The first was labor. There was no need to
work in Eden, but after the Expulsion, we had
to care for ourselves. The second penalty was pain. There was no pain in
Eden, but now our weak nature was
subject to being led astray, to feeling pain, even from natural acts like childbirth, whether we were good people
or bad people. Third was the two-edged
free will penalty, including the right to choose Evil which would now
lurk everywhere. Recall that in Eden
there was exactly one wrong thing to do, eating the fruit of the tree of knowledge. Now we would have to endure the
stress of constant moral armament against
a thousand temptations or of surrendering to sin. Last and most
important, the term of human life would
be strictly limited. Nobody would escape death. The more you have in wealth, family, community, and friends, the
more you are tempted to curse God as you
witness yourself day by day losing physical strength, beauty, energy —
eventually losing everything.
Before the sixteenth century, the orthodox
Christian view was that human nature was
equal to carrying this burden.

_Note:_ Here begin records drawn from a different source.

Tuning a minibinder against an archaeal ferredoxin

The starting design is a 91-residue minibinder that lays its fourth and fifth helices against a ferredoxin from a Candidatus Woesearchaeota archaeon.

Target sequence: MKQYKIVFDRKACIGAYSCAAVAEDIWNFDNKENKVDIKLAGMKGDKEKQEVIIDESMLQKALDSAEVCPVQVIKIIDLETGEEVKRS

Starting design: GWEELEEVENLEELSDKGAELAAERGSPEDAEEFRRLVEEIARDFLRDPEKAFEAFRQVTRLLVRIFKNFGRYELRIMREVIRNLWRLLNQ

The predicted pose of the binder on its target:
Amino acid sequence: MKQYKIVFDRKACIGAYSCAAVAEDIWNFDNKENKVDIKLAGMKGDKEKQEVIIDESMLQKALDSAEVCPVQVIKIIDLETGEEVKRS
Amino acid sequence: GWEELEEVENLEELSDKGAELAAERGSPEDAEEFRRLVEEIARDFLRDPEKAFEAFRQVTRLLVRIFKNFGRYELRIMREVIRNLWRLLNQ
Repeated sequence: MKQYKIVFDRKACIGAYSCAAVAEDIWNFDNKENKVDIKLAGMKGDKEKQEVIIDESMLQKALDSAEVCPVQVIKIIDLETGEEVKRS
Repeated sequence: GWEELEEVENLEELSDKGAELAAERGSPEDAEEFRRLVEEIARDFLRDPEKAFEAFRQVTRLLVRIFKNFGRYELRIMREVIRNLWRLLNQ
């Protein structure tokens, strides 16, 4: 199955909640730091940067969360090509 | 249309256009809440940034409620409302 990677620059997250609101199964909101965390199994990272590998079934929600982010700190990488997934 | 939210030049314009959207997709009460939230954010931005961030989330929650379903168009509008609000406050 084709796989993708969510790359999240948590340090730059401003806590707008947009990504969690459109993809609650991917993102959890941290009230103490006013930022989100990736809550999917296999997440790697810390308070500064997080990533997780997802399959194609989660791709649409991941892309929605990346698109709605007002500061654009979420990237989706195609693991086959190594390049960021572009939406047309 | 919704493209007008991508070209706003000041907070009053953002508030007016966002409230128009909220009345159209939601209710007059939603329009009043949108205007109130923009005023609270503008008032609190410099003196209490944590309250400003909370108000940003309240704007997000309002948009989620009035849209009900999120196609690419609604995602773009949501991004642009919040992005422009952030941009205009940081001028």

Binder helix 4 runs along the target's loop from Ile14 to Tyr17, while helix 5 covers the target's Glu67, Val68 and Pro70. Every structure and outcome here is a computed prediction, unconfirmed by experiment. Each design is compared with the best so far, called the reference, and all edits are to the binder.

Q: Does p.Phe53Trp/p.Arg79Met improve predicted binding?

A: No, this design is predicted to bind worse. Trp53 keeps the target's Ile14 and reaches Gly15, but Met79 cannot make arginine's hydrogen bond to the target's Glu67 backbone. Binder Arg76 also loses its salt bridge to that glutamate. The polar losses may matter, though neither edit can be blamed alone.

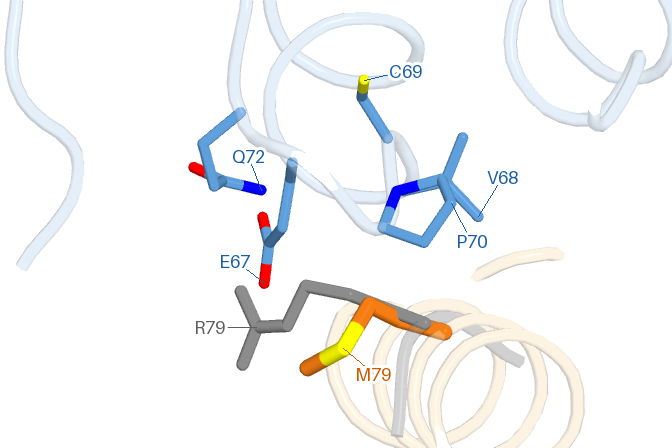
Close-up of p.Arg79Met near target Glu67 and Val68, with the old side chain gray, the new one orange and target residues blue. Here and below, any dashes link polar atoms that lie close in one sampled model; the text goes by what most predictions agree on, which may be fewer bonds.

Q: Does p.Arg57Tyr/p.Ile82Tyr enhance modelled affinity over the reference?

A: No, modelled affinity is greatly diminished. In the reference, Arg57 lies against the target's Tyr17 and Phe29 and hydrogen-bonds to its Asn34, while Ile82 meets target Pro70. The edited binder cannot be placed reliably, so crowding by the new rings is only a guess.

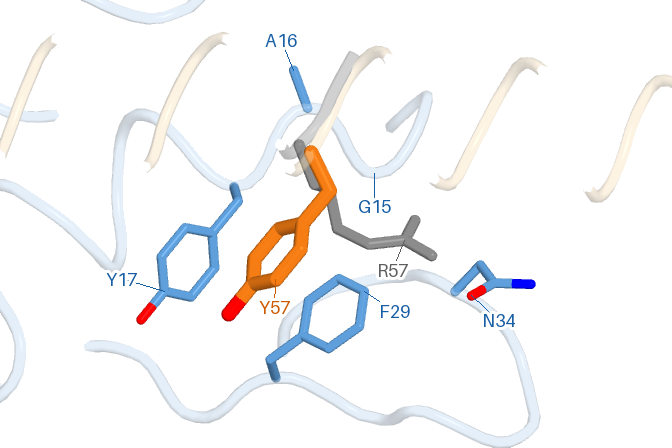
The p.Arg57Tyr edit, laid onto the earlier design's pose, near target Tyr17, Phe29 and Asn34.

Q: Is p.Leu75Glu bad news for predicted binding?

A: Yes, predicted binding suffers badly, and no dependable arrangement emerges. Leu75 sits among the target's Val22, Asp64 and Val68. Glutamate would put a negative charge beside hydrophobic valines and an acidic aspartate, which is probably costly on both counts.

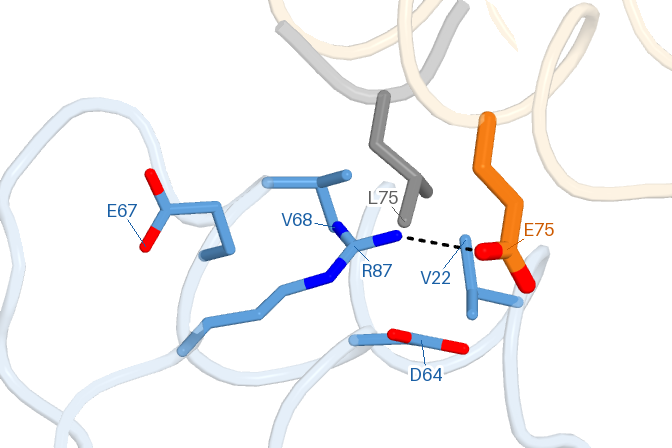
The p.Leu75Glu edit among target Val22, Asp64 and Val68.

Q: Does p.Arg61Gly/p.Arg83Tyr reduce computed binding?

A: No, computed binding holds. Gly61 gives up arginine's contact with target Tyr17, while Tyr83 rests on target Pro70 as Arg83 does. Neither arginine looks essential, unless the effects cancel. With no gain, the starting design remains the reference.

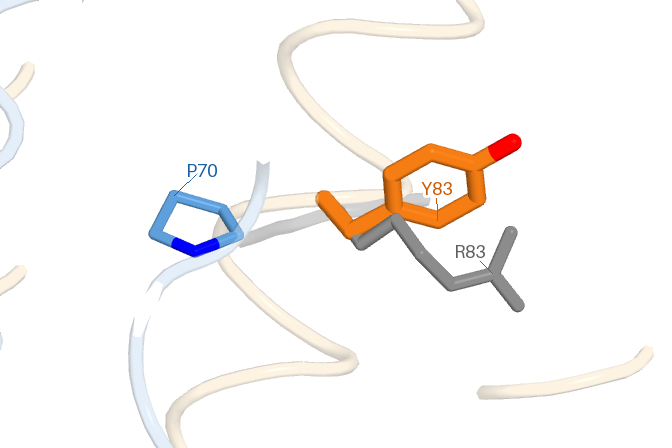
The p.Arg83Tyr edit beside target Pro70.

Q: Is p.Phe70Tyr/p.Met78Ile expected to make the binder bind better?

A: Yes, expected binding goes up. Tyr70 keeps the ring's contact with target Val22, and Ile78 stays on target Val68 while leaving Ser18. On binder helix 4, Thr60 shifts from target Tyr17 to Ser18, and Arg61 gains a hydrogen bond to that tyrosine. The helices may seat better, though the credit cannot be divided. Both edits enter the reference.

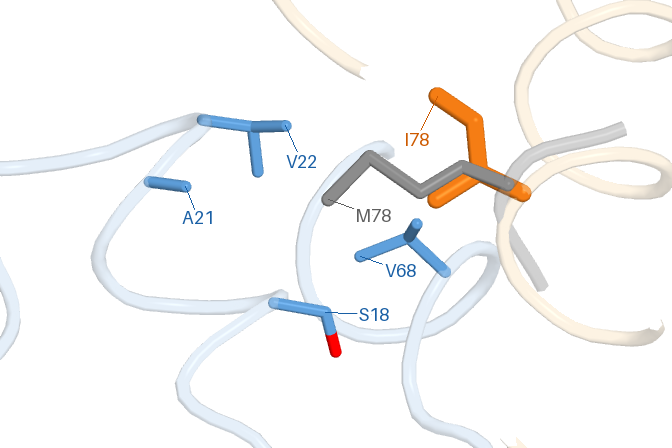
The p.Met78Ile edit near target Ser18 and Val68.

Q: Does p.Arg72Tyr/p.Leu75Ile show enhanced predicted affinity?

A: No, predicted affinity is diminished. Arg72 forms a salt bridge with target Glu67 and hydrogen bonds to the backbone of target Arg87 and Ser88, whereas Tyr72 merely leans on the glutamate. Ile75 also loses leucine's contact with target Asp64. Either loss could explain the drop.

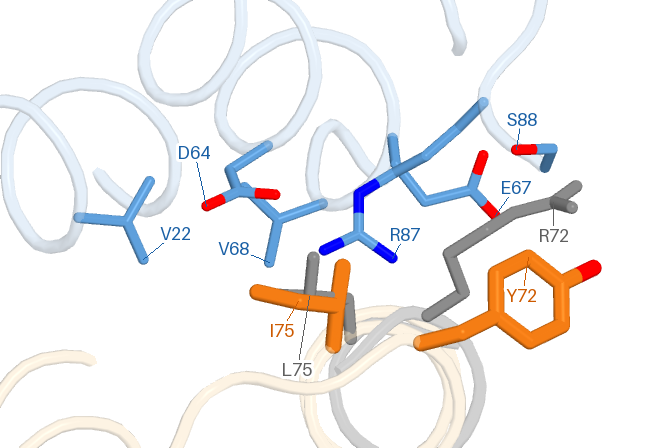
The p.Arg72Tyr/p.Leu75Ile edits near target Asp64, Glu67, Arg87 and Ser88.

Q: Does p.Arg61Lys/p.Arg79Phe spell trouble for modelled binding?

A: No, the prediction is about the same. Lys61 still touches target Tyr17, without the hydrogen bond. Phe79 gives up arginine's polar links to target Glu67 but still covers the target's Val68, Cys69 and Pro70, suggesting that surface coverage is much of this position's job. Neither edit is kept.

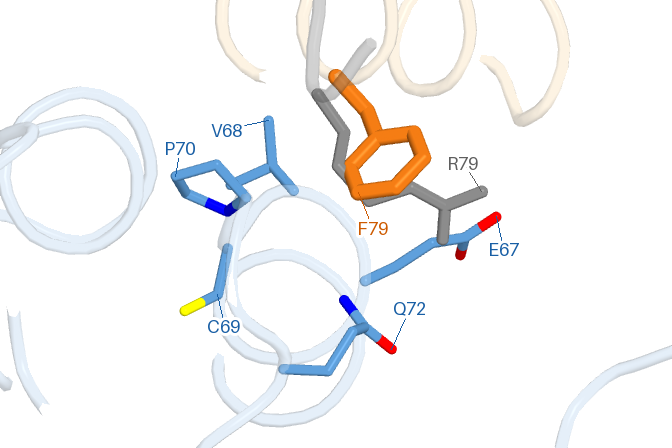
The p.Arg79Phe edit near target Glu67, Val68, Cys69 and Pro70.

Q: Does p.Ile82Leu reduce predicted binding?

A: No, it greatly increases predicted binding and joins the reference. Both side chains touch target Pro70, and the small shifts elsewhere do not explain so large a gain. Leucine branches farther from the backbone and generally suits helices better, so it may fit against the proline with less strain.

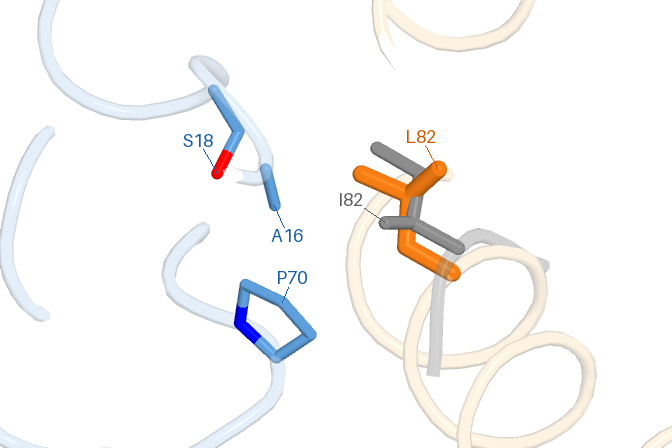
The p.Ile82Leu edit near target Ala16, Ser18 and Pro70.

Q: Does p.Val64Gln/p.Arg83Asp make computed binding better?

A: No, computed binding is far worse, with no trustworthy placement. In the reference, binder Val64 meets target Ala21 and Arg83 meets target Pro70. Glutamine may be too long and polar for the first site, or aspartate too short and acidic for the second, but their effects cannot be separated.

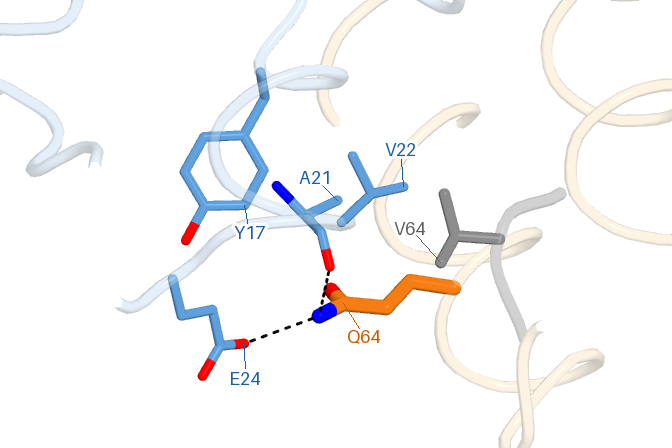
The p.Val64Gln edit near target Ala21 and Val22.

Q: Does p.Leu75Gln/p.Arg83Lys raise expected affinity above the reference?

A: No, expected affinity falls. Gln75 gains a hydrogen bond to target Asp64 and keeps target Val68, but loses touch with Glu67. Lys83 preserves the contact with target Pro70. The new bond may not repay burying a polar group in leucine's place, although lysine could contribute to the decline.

It was weak, but capable of finding
strength through faith. This doctrine of
inescapable sin, and redemption through personal choice, carries a map of meaning through which to organize one's
entire life. Face the inevitable in a spirit of
humility and you are saved. This lesser-known side of the Christian
curriculum, the one generated out of
Original Sin, lacked a Cecil B. DeMille to illustrate its value, but once aware, lives could draw strength and purpose
from it.
What I'm calling the Christian curriculum
assigns specific duties to men and women. No
other system of meaning anywhere, at any time in history, has shown a
record of power and endurance like this
one, continuously enlarging its influence over all mankind (not just Christians), because it speaks directly
to ordinary people without the mediation of
elites or priesthoods.
Superficially, you might argue that the
success of the West is the result of its guns being better. But really, Western civilization
flourished because our story of hope is superior to any other.